As we have run the above model on simulated data and the original
data list contains the parameters used to simulate the data we can use
the mcmc_recover_
functions from bayesplot
to
see how the model did:
Fitting a GLLVM
The model fitting workflow for latent variable models is very similar to that above, with the addition of specifying the number of latent variables (D) in the data simulation and model fit.

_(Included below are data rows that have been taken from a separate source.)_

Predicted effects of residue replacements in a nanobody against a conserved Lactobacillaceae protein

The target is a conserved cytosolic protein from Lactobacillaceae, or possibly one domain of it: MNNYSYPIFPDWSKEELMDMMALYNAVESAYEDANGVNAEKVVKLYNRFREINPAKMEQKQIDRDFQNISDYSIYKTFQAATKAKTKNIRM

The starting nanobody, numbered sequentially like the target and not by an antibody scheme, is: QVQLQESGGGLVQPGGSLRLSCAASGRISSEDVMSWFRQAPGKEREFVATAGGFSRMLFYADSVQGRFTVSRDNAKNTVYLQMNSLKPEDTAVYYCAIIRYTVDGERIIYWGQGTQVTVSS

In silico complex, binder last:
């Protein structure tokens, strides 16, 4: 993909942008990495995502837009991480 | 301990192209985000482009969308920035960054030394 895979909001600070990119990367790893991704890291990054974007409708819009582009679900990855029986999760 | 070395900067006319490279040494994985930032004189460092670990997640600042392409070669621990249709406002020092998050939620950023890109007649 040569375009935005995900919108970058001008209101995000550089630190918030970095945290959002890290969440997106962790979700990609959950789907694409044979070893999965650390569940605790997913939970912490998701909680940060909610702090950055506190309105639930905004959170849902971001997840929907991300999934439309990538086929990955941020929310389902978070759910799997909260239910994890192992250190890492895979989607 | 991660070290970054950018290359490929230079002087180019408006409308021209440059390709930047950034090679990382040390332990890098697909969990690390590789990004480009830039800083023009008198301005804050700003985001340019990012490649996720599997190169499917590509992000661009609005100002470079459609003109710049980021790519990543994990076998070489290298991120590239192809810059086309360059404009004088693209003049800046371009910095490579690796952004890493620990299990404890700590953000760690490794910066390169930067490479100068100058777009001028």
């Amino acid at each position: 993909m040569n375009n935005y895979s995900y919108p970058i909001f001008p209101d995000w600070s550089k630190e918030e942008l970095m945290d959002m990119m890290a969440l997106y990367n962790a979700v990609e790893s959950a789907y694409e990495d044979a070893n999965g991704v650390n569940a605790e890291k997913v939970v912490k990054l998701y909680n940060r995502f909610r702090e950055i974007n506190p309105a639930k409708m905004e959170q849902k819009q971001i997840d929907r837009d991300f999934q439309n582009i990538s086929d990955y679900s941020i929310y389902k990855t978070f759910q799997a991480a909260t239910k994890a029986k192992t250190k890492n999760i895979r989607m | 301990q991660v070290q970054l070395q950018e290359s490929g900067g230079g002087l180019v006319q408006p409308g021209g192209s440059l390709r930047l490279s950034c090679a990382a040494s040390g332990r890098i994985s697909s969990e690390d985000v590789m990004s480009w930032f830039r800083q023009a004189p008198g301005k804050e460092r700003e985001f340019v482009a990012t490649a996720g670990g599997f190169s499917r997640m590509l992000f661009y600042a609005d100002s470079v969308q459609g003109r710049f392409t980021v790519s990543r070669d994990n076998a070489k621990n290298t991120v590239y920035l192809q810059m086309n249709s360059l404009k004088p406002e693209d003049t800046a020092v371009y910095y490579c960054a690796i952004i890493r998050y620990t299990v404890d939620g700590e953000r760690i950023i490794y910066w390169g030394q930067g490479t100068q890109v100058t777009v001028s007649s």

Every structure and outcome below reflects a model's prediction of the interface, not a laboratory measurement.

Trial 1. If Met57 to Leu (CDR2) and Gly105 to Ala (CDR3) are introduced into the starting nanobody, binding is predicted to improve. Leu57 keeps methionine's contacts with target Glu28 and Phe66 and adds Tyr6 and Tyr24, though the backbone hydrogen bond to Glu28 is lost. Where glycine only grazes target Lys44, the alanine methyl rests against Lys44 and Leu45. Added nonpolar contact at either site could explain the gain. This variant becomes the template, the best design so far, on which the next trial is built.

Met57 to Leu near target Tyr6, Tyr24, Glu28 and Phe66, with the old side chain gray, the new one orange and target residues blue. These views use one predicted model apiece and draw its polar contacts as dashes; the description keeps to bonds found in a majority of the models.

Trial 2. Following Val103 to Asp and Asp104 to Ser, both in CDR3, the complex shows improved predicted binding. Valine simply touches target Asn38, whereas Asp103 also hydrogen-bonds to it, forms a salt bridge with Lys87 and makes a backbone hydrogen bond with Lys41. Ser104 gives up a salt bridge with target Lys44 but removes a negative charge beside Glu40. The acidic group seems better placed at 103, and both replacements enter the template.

Here we change the family to a Bernoulli family (i.e. the special case of the binomial where the number of trials is 1 for all observations), make the covariate effects on each species draw from a correlation matrix such that information can be shared across species, and change the prior to be a Student’s T prior on the predictor-specific sigma parameter.
set.seed(3562251)
gllvm_data <- gllvm_sim_data(N = 50, S = 12, D = 2, K = 1,
family = "bernoulli",
beta_param = "cor",
prior = jsdm_prior(sigmas_preds = "student_t(3,0,1)"))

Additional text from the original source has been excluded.